1969 年 66 巻 1 号 p. 61-82
One hundred and twelve patients with gastric diseases (46 gastric carcinoma, 40 gastric ulcer, 11 duodenal ulcer, 9 chronic gastritis, 2 gastric polyp, 1 sarcoma and 3 normal stomach) who had gastrectomy at the 1st Department of Surgery, Tokyo Medical and Dental University were chosen for this study. The specimens were silver-impregnated by Kubota's method and intramural nerves were observed together with the other pathological changes of the stomach, clinical signs and symptoms.
1) The pathological changes of intramural nerves in gastric carcinoma were varied with the types of infiltration by carcinoma (INF) and were minimal in INF γ, and/or scirrhous carcinoma.
2) Normal myelinated nerve fibers were identified in the center of carcinoma in 13 cases and were interpreted as regenerated sensory fibers. They were seen more in INF γ and/or scirrhous carcinoma and were correlated with clinical complain of pain.
3) The pathological changes of intramural nerves adjacent to gastric ulcers (Ul II & III) revealed that they were not primary factor for the genesis of ulcer.
4) Neuroma or bundles of normal appearing nerve fibers were seen at the base of ulcer and were interpreted as regenerated sensory fibers as seen in gastric carcinoma.
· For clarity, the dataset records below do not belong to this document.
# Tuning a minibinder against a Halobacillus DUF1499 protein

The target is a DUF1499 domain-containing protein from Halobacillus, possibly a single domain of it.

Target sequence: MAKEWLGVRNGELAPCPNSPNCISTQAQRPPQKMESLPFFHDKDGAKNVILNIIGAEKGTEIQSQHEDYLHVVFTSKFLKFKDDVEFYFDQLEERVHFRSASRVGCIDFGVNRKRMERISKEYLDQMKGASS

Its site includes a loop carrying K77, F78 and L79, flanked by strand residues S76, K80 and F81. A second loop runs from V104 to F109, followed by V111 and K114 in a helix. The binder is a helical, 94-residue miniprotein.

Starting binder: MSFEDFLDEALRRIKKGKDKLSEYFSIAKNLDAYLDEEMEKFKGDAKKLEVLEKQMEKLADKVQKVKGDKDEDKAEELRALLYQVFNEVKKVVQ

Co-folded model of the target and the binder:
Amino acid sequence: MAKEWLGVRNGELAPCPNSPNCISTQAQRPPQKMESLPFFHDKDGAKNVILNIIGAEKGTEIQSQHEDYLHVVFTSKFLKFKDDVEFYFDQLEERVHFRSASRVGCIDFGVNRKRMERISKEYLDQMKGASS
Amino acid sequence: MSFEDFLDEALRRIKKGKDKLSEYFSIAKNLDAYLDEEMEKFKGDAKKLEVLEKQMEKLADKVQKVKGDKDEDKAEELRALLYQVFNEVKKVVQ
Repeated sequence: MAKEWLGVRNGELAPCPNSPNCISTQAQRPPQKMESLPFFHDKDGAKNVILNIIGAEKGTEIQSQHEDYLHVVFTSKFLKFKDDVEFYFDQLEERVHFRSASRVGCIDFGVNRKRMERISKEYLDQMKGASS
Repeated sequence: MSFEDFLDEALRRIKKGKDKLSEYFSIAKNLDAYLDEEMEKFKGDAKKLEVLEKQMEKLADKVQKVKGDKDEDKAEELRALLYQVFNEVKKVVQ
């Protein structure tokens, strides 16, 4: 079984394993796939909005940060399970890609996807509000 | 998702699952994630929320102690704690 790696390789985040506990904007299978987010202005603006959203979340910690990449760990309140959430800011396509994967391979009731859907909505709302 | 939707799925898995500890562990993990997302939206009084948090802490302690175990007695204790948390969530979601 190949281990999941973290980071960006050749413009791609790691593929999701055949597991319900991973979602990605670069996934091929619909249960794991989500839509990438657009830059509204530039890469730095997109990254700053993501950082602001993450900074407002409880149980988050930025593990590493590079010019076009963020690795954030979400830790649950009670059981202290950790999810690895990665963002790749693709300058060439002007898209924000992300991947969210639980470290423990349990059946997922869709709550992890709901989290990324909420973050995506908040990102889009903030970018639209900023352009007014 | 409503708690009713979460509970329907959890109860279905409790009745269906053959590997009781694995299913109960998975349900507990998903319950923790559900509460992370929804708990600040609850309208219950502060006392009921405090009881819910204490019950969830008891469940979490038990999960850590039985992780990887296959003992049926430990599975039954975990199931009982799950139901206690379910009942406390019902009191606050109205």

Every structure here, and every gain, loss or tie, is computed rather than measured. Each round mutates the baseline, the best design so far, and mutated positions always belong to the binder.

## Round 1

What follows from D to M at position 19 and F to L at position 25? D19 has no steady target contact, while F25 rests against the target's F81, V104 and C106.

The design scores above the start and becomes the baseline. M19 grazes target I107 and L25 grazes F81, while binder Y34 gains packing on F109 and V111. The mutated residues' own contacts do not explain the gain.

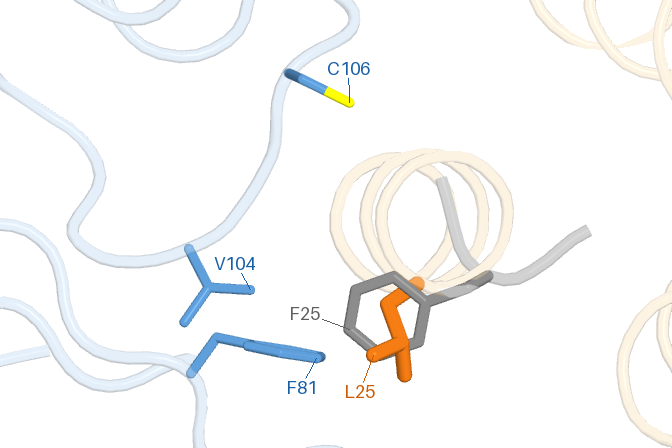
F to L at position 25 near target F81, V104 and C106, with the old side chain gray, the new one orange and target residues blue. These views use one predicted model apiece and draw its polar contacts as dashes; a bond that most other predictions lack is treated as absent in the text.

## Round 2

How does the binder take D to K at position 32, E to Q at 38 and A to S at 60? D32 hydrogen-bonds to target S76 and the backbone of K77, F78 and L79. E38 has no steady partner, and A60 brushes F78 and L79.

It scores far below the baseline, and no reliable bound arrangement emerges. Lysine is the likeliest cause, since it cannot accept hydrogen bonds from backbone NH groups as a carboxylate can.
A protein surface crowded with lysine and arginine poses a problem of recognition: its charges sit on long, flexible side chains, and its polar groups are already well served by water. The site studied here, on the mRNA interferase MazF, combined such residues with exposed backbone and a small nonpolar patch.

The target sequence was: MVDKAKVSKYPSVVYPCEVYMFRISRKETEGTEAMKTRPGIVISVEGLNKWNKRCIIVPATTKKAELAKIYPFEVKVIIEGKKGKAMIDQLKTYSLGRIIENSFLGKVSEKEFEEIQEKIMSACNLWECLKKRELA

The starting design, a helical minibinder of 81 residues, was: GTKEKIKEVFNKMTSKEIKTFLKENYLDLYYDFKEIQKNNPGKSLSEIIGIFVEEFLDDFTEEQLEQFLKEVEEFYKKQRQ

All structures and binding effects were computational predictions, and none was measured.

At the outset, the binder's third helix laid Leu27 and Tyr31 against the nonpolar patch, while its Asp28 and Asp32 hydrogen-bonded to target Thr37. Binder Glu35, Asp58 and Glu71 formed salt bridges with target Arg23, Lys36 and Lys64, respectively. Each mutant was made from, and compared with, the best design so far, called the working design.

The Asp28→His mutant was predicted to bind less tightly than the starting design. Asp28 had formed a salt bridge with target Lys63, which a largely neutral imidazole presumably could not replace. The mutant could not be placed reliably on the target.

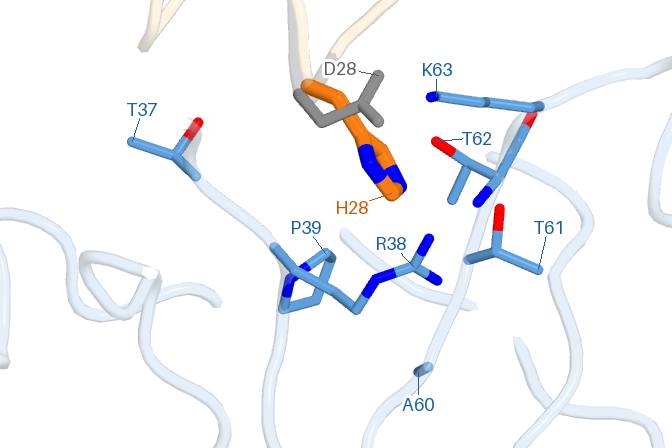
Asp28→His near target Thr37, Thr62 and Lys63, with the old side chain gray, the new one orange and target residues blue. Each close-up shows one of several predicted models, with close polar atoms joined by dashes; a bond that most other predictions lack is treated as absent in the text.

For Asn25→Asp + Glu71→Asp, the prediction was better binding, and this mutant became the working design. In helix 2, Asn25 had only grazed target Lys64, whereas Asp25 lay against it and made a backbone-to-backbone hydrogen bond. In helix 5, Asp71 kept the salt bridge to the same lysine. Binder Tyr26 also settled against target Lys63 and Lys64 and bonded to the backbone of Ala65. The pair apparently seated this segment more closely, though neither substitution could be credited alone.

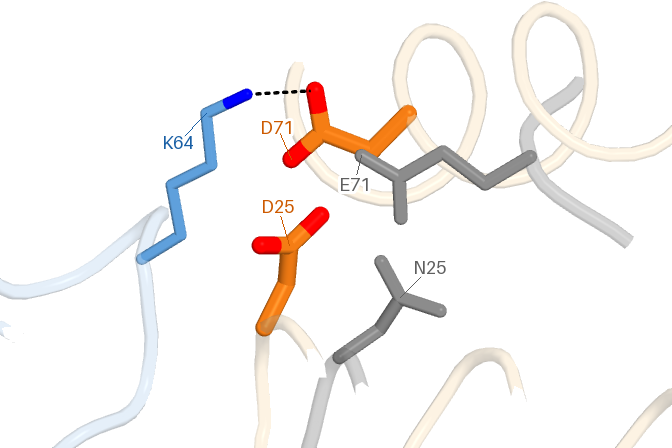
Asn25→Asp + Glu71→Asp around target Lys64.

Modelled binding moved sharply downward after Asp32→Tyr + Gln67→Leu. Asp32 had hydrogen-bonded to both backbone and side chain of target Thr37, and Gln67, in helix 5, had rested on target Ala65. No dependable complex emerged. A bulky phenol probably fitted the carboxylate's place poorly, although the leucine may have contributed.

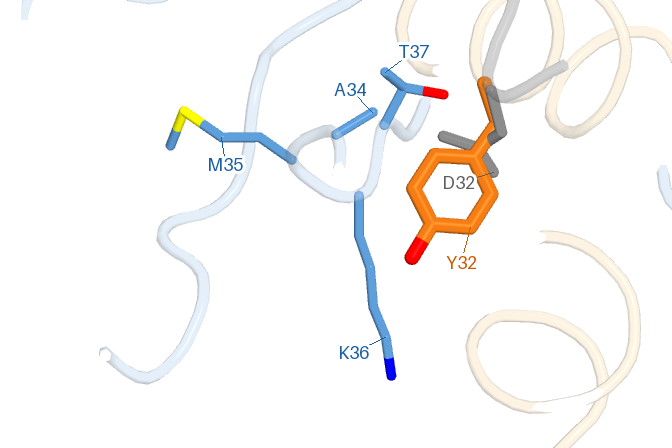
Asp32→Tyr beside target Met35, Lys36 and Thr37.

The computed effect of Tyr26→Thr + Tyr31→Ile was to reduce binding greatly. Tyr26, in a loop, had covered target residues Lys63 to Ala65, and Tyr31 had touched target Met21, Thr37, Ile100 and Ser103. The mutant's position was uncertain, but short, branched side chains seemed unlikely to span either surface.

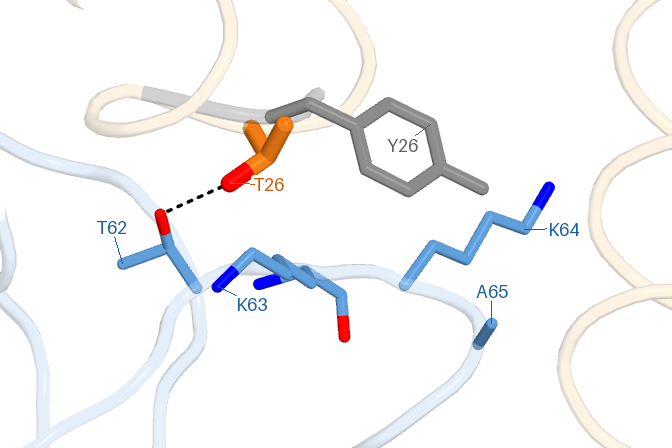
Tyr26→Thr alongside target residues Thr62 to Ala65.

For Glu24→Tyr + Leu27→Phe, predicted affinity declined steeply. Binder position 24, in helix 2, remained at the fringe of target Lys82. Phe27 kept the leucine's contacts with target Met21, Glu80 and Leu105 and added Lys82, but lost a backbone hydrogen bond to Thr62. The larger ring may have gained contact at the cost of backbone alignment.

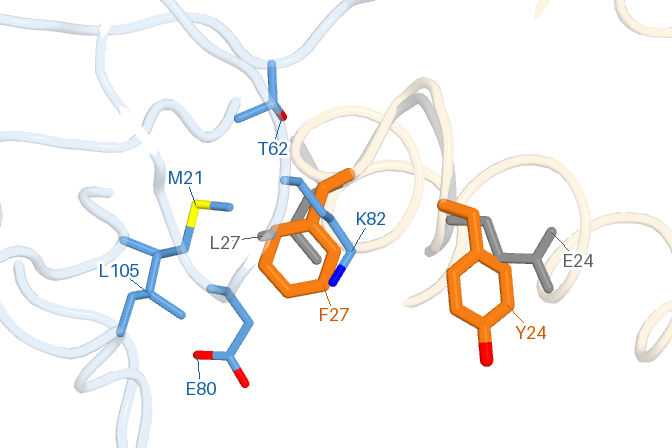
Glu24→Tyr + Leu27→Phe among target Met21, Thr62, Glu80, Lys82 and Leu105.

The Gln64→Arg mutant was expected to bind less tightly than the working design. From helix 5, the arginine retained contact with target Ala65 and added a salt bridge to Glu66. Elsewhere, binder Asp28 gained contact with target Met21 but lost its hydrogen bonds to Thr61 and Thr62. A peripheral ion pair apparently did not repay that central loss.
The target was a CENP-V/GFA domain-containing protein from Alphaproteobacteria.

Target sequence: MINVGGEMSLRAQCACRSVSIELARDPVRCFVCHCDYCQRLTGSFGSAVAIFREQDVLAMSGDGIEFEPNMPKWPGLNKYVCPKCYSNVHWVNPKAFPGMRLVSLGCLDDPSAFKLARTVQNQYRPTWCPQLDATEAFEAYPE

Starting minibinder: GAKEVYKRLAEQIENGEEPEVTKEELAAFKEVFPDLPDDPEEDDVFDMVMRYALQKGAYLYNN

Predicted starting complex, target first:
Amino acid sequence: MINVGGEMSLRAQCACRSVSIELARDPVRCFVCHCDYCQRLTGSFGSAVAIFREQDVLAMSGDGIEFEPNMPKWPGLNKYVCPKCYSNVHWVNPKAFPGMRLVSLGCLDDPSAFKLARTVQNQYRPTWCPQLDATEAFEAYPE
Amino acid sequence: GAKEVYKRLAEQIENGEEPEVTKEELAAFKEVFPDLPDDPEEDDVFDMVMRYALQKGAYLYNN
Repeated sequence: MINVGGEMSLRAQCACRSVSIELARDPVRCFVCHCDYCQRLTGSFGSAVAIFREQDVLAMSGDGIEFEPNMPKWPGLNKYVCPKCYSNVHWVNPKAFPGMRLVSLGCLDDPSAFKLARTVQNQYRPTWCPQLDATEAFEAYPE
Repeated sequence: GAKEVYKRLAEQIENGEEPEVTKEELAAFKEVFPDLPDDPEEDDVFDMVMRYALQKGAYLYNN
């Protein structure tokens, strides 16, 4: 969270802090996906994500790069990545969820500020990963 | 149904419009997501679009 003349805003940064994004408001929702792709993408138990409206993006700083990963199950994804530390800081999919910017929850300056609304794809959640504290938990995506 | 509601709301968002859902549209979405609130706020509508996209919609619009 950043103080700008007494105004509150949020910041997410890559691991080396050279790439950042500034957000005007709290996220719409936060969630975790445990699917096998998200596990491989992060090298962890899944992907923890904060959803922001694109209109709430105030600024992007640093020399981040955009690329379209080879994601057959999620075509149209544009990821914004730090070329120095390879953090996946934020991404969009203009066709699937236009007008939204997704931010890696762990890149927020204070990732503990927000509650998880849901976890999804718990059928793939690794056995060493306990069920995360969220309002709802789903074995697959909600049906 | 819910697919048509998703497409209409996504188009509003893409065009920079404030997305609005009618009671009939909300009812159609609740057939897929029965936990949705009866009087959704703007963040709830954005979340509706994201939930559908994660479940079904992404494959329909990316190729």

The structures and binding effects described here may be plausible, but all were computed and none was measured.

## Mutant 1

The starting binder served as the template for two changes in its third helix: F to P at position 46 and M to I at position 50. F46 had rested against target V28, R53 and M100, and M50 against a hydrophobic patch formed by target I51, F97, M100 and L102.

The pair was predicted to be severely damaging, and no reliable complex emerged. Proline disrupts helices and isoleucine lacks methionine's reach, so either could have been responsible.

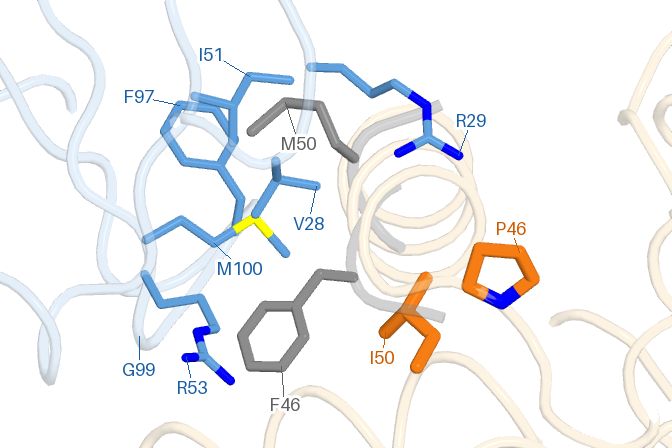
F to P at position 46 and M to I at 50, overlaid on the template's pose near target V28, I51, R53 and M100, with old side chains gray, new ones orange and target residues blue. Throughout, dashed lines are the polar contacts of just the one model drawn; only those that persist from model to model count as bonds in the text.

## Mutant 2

5) The pathological changes of submucosal nerves were varied with degrees of mucosal changes in cases with gastritis and were interpreted as secondary to gastritis.
6) The intramural nerves in gastric polyp were not identified. The pathological changes of intramural nerves in gastric lymphosarcoma were less than those with carcinoma.
7) The pathological changes of intramural nerves were correlated with clinical signs and symptoms such as anorexia, nausea, vomiting and low proteinemia.
8) The abnormal tension and peristalsis of the stomach and the abnormal HCl secretion were due not only to changes of muscularis propria and gastric mucosa but also to those of intramural nervous changes.